Mr. Chair, ladies and gentlemen members of the Standing Committee on Official Languages, we are obviously very pleased to accept the invitation to come and talk about the vitality of the official language minority communities.
Today I have with me a document entitled Le financement des universités et la vitalité linguistique des communautés de langue officielle au Canada, which was written by Frédéric Lacroix and Patrick Sabourin.
Table 6 shows the revenues of the minority university institutions for 2002-2003. In 2002-2003, the total revenues of the Anglophone minority university institutions—those of Quebec—were $1,227,000,000, whereas the university institutions of the French minority community offering programs in French received only $342 million. It can therefore be said that every English-speaking Quebecker receives six times more funding than every Francophone outside Quebec out of total revenues. The share allocated to English in Quebec represents $1,227,000,000, nearly four times that allocated to French outside Quebec.
I also have with me a document that was published by Statistics Canada on December 19, 2006—it's very recent—that talks about the literacy of the official language minorities. I'll read you a few passages from that document.

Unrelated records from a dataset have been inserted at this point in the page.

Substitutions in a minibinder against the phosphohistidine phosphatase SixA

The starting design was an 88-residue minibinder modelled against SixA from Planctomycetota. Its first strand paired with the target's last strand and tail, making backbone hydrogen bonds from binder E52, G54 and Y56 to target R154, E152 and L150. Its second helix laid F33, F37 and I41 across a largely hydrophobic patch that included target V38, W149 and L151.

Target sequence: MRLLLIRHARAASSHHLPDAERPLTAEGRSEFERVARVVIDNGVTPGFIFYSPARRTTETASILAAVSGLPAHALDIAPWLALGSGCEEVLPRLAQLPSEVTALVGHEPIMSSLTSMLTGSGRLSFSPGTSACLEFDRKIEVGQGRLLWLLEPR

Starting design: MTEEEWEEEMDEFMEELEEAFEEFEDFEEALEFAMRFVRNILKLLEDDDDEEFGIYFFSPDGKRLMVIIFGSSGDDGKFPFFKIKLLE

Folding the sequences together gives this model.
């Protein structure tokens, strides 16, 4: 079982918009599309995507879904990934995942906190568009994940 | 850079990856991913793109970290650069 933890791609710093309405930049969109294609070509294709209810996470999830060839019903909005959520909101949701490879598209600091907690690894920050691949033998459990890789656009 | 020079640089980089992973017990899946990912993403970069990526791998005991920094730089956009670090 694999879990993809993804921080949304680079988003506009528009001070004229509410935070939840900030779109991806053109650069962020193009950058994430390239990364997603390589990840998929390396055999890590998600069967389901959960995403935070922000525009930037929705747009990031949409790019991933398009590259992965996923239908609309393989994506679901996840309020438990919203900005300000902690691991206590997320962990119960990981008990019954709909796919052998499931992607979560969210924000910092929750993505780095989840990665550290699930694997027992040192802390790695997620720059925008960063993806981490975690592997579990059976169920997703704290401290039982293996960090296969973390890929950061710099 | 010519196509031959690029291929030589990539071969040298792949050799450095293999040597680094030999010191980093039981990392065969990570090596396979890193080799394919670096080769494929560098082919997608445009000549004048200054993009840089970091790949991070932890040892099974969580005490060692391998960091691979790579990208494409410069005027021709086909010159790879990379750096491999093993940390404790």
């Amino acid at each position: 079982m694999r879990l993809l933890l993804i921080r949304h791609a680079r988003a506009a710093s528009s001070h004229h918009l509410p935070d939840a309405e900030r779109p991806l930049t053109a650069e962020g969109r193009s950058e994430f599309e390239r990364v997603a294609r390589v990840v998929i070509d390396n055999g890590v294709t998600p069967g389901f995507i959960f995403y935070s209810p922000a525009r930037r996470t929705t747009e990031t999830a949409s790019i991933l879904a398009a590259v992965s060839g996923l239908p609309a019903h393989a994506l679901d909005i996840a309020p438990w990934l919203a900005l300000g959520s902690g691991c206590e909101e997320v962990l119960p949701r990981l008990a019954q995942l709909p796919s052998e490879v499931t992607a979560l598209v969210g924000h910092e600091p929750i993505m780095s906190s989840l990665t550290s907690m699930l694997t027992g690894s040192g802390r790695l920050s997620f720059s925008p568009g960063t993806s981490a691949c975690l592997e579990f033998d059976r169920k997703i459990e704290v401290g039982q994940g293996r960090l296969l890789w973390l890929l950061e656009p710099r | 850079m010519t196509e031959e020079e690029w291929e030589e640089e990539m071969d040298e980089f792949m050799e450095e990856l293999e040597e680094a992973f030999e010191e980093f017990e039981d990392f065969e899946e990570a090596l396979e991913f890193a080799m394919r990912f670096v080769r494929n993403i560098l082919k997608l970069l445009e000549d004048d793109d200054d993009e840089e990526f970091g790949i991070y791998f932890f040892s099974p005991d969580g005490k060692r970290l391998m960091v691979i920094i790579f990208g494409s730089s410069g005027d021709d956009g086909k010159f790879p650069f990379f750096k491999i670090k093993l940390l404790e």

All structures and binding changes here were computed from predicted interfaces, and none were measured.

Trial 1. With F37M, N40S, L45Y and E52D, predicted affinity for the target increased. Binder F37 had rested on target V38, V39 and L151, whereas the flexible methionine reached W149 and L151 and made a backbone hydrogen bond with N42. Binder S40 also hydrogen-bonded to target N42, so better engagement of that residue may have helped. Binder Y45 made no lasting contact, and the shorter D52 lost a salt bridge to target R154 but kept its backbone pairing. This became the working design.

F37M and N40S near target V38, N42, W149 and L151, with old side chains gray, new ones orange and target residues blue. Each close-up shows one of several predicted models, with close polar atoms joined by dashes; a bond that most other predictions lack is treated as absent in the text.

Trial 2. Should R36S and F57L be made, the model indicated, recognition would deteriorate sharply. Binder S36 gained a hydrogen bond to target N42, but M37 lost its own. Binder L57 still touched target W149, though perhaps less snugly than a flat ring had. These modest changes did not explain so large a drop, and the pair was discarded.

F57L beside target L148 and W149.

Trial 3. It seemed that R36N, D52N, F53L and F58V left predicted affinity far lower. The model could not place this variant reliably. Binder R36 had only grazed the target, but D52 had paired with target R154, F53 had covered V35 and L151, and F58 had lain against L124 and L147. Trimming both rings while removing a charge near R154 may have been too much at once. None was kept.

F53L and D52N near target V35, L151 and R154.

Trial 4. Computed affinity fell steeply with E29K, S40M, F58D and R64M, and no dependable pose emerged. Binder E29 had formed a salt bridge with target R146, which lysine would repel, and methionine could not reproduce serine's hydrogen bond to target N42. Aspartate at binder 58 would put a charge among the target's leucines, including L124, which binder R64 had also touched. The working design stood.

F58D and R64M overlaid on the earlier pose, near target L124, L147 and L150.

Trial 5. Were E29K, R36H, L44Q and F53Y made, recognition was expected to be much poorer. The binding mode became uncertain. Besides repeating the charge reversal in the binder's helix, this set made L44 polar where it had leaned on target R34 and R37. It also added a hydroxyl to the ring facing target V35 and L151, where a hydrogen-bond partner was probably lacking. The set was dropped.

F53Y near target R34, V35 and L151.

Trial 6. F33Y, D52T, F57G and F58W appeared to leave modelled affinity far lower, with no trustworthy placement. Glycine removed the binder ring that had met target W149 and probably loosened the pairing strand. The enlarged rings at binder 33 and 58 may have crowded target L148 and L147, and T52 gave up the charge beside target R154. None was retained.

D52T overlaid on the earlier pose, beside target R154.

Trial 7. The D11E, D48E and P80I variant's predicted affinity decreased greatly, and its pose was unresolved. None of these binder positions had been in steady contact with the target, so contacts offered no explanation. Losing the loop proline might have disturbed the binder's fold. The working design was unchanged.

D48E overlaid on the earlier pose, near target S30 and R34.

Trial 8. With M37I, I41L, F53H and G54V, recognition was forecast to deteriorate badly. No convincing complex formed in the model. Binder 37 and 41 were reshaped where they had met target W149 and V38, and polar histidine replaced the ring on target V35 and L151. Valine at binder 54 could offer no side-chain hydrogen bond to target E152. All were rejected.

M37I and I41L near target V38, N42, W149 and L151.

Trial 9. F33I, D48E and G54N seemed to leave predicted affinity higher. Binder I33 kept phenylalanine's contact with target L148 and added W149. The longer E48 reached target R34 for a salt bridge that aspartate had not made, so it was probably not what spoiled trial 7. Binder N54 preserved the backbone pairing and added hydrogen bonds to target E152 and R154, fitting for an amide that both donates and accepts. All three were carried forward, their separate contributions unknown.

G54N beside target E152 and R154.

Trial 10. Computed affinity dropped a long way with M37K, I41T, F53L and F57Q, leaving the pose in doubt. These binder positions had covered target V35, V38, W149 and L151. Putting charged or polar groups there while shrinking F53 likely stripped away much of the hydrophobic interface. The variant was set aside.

Nationally, 42% of the adult population (16 to 65 years old) scored below Level 3 in prose literacy. Among Anglophones nationally, the proportion was 39%, but among Francophones, it was 56%. The gap was widest in New Brunswick.
I want to point out that Level 3 is the functional literacy threshold. At a lower level, we're talking about functional illiteracy.
I'd like to quote another passage from that same document:
The survey results indicate a challenge for Francophone minorities outside Quebec and New Brunswick: literacy in French. Outside Quebec, two-thirds of Francophones did the literacy test in English, compared with only 2% of their counterparts inside Quebec.
The same document issued by Statistics Canada contains a table. If you look at the figures for Canada, less Quebec, you see that the functional illiteracy rate is 39% among Anglophones and 56% among Francophones. These statistics, which come from an international adult literacy and skills survey conducted in 2003, are reported by Statistics Canada.
In light of this situation, we've developed some recommendations.
The first is put the issue of numbers on the table and throw a spotlight on it.
When the Dion Plan was published, Impératif français pleaded to have numbers made one of the Plan's assessment criteria. It seemed logical that a language policy designed to support the Francophone communities should result in an increase in their numbers over a specified period. But this criterion was not chosen. However, the most fundamental right of Canada's Francophone communities is dependent on demographics, so much so that the Canadian Constitution contains the expression “where numbers warrant”. Numbers should therefore become one of the principal criteria for judging the health of the French-speaking minority in Canada and in Canada outside Quebec.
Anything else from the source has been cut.